DATA FOR THIS EXERCISE:
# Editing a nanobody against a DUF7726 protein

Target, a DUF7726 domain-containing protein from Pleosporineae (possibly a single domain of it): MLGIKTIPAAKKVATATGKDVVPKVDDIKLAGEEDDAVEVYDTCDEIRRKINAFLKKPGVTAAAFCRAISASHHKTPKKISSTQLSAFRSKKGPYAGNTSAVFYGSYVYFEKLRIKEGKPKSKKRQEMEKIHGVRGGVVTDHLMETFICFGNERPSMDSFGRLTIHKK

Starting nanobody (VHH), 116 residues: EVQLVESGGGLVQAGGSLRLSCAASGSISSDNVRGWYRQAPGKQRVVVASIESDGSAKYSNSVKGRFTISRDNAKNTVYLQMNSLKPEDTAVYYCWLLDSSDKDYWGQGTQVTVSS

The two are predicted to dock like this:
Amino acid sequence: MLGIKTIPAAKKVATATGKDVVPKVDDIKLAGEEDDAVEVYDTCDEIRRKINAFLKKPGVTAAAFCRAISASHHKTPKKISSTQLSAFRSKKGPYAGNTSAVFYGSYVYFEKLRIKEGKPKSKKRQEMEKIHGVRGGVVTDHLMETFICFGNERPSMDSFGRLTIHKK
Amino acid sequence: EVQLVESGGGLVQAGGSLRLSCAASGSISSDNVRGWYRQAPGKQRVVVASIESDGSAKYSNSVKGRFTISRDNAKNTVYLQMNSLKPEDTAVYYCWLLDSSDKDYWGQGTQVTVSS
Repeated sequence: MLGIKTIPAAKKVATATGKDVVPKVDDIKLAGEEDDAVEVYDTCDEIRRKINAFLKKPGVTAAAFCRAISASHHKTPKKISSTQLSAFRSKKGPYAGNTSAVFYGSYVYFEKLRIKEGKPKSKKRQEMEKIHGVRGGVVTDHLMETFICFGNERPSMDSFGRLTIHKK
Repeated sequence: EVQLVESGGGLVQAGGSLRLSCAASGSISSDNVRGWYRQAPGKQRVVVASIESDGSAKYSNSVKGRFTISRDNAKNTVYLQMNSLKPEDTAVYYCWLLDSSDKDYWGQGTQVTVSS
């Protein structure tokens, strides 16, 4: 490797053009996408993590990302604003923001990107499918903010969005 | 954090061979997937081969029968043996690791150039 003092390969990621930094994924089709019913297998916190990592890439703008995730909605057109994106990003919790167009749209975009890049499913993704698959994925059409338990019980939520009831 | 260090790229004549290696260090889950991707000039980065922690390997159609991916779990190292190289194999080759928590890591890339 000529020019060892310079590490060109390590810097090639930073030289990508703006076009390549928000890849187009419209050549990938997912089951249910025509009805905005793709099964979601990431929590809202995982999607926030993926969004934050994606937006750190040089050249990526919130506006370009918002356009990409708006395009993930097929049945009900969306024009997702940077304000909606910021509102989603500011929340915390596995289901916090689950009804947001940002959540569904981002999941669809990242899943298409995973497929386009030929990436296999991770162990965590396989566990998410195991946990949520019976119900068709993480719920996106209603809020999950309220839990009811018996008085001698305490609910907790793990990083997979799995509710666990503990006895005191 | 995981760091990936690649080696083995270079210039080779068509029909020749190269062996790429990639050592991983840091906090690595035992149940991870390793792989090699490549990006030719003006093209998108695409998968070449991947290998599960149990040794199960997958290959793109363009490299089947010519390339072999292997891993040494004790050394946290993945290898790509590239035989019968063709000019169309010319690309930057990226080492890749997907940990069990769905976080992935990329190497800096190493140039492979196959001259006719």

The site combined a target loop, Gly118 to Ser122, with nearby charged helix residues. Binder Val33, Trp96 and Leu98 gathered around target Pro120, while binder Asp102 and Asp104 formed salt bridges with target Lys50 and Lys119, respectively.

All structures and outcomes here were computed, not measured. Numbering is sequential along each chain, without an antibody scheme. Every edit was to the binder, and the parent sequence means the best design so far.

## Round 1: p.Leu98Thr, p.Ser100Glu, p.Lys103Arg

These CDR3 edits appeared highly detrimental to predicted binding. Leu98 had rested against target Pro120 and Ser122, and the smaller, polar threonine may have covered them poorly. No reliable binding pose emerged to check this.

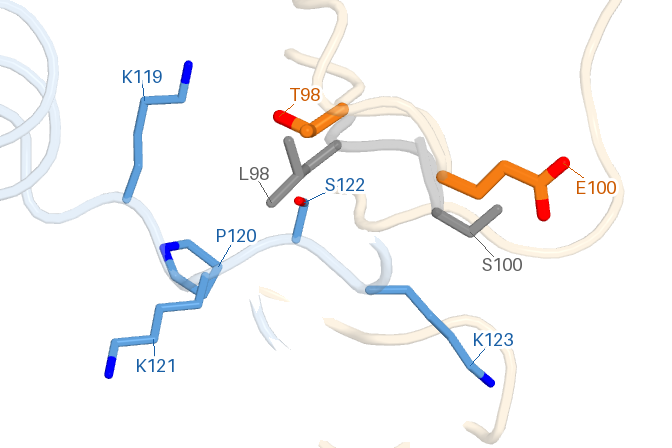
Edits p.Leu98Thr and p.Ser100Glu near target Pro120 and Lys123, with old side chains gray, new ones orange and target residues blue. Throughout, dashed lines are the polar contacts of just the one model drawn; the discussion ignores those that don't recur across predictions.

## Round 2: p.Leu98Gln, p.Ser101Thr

TASK DESCRIPTION:
Give back the whole listing exactly as it stands. Drop every picture.

ANSWER TO THIS EXERCISE:
# Editing a nanobody against a DUF7726 protein

Target, a DUF7726 domain-containing protein from Pleosporineae (possibly a single domain of it): MLGIKTIPAAKKVATATGKDVVPKVDDIKLAGEEDDAVEVYDTCDEIRRKINAFLKKPGVTAAAFCRAISASHHKTPKKISSTQLSAFRSKKGPYAGNTSAVFYGSYVYFEKLRIKEGKPKSKKRQEMEKIHGVRGGVVTDHLMETFICFGNERPSMDSFGRLTIHKK

Starting nanobody (VHH), 116 residues: EVQLVESGGGLVQAGGSLRLSCAASGSISSDNVRGWYRQAPGKQRVVVASIESDGSAKYSNSVKGRFTISRDNAKNTVYLQMNSLKPEDTAVYYCWLLDSSDKDYWGQGTQVTVSS

The two are predicted to dock like this:
Amino acid sequence: MLGIKTIPAAKKVATATGKDVVPKVDDIKLAGEEDDAVEVYDTCDEIRRKINAFLKKPGVTAAAFCRAISASHHKTPKKISSTQLSAFRSKKGPYAGNTSAVFYGSYVYFEKLRIKEGKPKSKKRQEMEKIHGVRGGVVTDHLMETFICFGNERPSMDSFGRLTIHKK
Amino acid sequence: EVQLVESGGGLVQAGGSLRLSCAASGSISSDNVRGWYRQAPGKQRVVVASIESDGSAKYSNSVKGRFTISRDNAKNTVYLQMNSLKPEDTAVYYCWLLDSSDKDYWGQGTQVTVSS
Repeated sequence: MLGIKTIPAAKKVATATGKDVVPKVDDIKLAGEEDDAVEVYDTCDEIRRKINAFLKKPGVTAAAFCRAISASHHKTPKKISSTQLSAFRSKKGPYAGNTSAVFYGSYVYFEKLRIKEGKPKSKKRQEMEKIHGVRGGVVTDHLMETFICFGNERPSMDSFGRLTIHKK
Repeated sequence: EVQLVESGGGLVQAGGSLRLSCAASGSISSDNVRGWYRQAPGKQRVVVASIESDGSAKYSNSVKGRFTISRDNAKNTVYLQMNSLKPEDTAVYYCWLLDSSDKDYWGQGTQVTVSS
């Protein structure tokens, strides 16, 4: 490797053009996408993590990302604003923001990107499918903010969005 | 954090061979997937081969029968043996690791150039 003092390969990621930094994924089709019913297998916190990592890439703008995730909605057109994106990003919790167009749209975009890049499913993704698959994925059409338990019980939520009831 | 260090790229004549290696260090889950991707000039980065922690390997159609991916779990190292190289194999080759928590890591890339 000529020019060892310079590490060109390590810097090639930073030289990508703006076009390549928000890849187009419209050549990938997912089951249910025509009805905005793709099964979601990431929590809202995982999607926030993926969004934050994606937006750190040089050249990526919130506006370009918002356009990409708006395009993930097929049945009900969306024009997702940077304000909606910021509102989603500011929340915390596995289901916090689950009804947001940002959540569904981002999941669809990242899943298409995973497929386009030929990436296999991770162990965590396989566990998410195991946990949520019976119900068709993480719920996106209603809020999950309220839990009811018996008085001698305490609910907790793990990083997979799995509710666990503990006895005191 | 995981760091990936690649080696083995270079210039080779068509029909020749190269062996790429990639050592991983840091906090690595035992149940991870390793792989090699490549990006030719003006093209998108695409998968070449991947290998599960149990040794199960997958290959793109363009490299089947010519390339072999292997891993040494004790050394946290993945290898790509590239035989019968063709000019169309010319690309930057990226080492890749997907940990069990769905976080992935990329190497800096190493140039492979196959001259006719």

The site combined a target loop, Gly118 to Ser122, with nearby charged helix residues. Binder Val33, Trp96 and Leu98 gathered around target Pro120, while binder Asp102 and Asp104 formed salt bridges with target Lys50 and Lys119, respectively.

All structures and outcomes here were computed, not measured. Numbering is sequential along each chain, without an antibody scheme. Every edit was to the binder, and the parent sequence means the best design so far.

## Round 1: p.Leu98Thr, p.Ser100Glu, p.Lys103Arg

These CDR3 edits appeared highly detrimental to predicted binding. Leu98 had rested against target Pro120 and Ser122, and the smaller, polar threonine may have covered them poorly. No reliable binding pose emerged to check this.

Edits p.Leu98Thr and p.Ser100Glu near target Pro120 and Lys123, with old side chains gray, new ones orange and target residues blue. Throughout, dashed lines are the polar contacts of just the one model drawn; the discussion ignores those that don't recur across predictions.

## Round 2: p.Leu98Gln, p.Ser101Thr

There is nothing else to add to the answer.